In-service cables made of fiber-reinforced polymer (FRP) wires experience repeated loading during their service life, which gradually degrades their load-carrying capacity. This paper proposes a mechanistic model to predict the residual tensile strength of the FRP wire, based on the state of damage inside the FRP wire as a function of the loading cycle. The mechanistic residual strength model developed here is an extension of the progressive fatigue damage model (PFDM) proposed recently by the authors. The main failure mode in the FRP wire in the PFDM is fiber breaks, allowing for the state of damage in the FRP wire to be determined for a specified maximum fatigue stress level and number of cycles.
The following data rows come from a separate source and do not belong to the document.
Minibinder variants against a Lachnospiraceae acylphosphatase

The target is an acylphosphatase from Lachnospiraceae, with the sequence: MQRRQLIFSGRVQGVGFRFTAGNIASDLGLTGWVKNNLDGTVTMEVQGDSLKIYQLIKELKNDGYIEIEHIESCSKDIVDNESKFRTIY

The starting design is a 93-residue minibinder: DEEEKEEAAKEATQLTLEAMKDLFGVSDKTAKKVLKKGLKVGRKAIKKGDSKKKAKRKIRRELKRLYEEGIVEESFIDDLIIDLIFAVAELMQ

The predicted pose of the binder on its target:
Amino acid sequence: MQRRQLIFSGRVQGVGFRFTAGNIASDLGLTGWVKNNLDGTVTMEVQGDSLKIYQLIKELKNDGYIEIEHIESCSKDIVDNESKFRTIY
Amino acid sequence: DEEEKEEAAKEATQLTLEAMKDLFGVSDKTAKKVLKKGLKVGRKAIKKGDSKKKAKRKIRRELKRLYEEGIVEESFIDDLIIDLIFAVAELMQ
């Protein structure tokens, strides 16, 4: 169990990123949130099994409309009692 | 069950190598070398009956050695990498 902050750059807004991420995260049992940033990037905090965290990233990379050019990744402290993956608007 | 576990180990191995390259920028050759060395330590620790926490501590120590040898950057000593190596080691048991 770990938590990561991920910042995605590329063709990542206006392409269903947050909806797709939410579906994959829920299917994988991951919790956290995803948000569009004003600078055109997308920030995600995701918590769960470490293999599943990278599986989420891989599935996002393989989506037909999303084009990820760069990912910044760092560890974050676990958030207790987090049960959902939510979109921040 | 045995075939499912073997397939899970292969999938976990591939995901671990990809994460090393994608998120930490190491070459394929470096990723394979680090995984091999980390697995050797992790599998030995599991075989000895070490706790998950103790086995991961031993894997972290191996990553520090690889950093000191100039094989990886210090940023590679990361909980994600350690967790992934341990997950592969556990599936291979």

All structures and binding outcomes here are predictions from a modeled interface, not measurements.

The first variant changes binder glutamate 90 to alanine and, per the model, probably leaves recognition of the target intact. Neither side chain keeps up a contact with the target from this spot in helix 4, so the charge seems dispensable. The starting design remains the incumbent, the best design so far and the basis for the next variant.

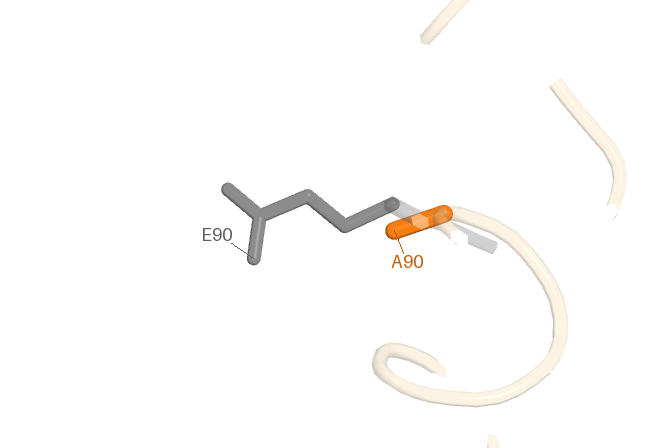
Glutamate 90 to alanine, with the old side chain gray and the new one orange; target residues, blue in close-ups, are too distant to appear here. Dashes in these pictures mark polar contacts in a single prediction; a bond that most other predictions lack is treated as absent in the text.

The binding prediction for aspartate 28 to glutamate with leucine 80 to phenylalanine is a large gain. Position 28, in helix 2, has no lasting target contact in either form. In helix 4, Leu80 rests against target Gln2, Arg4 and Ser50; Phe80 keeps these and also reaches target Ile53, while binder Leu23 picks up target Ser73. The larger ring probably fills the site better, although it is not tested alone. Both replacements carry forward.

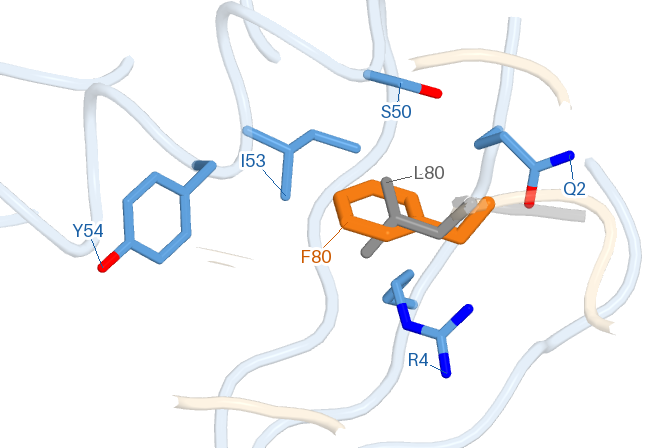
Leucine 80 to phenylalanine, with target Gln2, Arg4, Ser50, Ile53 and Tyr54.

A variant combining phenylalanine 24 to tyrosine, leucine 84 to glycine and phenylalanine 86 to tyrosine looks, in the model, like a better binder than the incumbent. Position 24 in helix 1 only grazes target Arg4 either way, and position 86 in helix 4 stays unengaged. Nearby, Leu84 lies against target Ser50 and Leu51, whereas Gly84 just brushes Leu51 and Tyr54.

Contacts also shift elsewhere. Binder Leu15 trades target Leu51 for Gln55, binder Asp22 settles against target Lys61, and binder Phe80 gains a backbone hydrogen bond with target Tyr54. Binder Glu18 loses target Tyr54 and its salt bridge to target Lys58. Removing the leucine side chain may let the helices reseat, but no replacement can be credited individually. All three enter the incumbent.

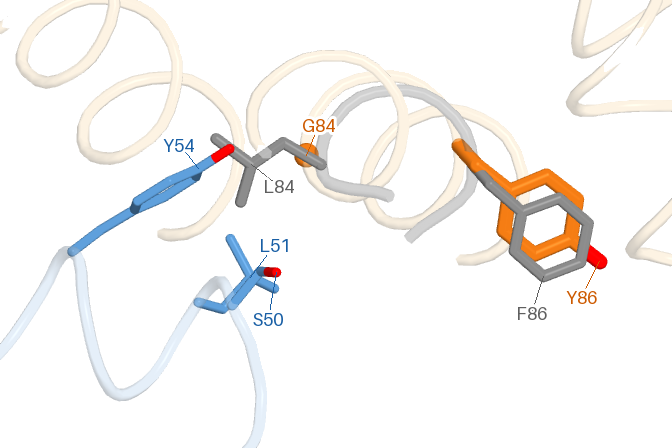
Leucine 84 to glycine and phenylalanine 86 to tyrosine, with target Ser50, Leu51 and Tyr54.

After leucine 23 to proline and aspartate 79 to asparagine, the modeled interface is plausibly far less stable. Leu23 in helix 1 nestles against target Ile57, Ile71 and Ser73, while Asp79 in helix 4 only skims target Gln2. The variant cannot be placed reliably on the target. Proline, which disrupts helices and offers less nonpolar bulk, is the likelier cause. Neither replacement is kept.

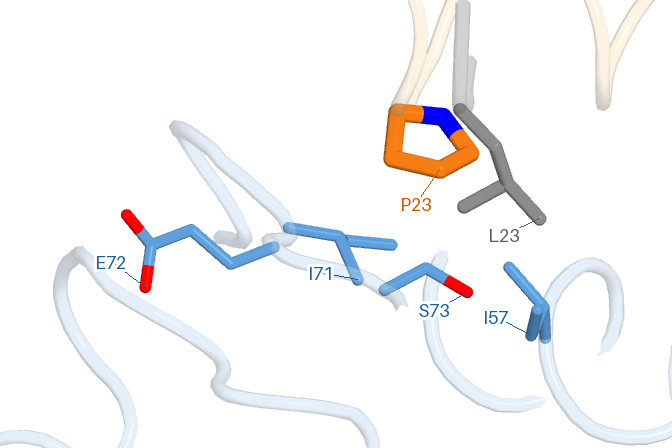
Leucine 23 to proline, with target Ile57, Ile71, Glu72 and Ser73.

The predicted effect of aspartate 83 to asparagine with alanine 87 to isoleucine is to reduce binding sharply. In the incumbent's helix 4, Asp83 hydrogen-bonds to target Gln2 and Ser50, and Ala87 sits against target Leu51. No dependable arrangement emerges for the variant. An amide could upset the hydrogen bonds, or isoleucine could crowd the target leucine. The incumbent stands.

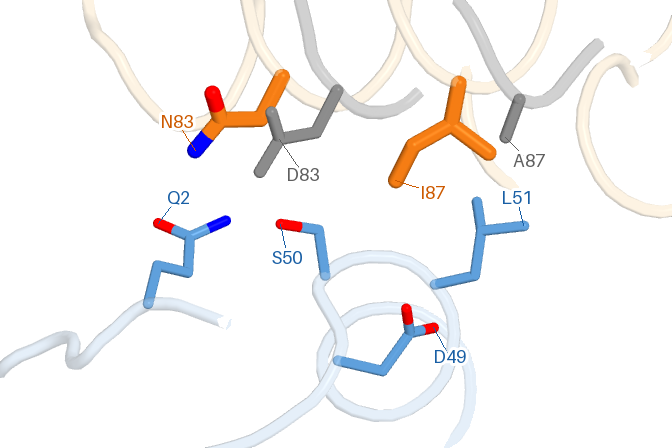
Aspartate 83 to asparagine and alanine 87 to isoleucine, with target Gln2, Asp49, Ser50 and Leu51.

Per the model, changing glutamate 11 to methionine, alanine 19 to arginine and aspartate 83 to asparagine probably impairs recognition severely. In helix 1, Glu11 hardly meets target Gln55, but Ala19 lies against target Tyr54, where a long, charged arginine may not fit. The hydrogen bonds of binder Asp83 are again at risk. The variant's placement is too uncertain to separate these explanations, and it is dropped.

These results are then used as the input to calculate the residual strength of the FRP wire. Results indicate that the model can predict the residual strength of FRP wires well compared with the experimental data that has appeared in the literature. The proposed model is shown to provide a better understanding of the influence of the fatigue loading conditions on the residual tensile behavior of FRP wires, specifically, the effect on the residual stress-strain response, the kinetics of fiber element breaks, and the critical damage cluster. Moreover, the proposed model allows validation of the adequacy of safety factors typically adopted by designers to consider the degradation in strength of FRP cables, which is critical for the successful design and realizing the full potential of FRP cables.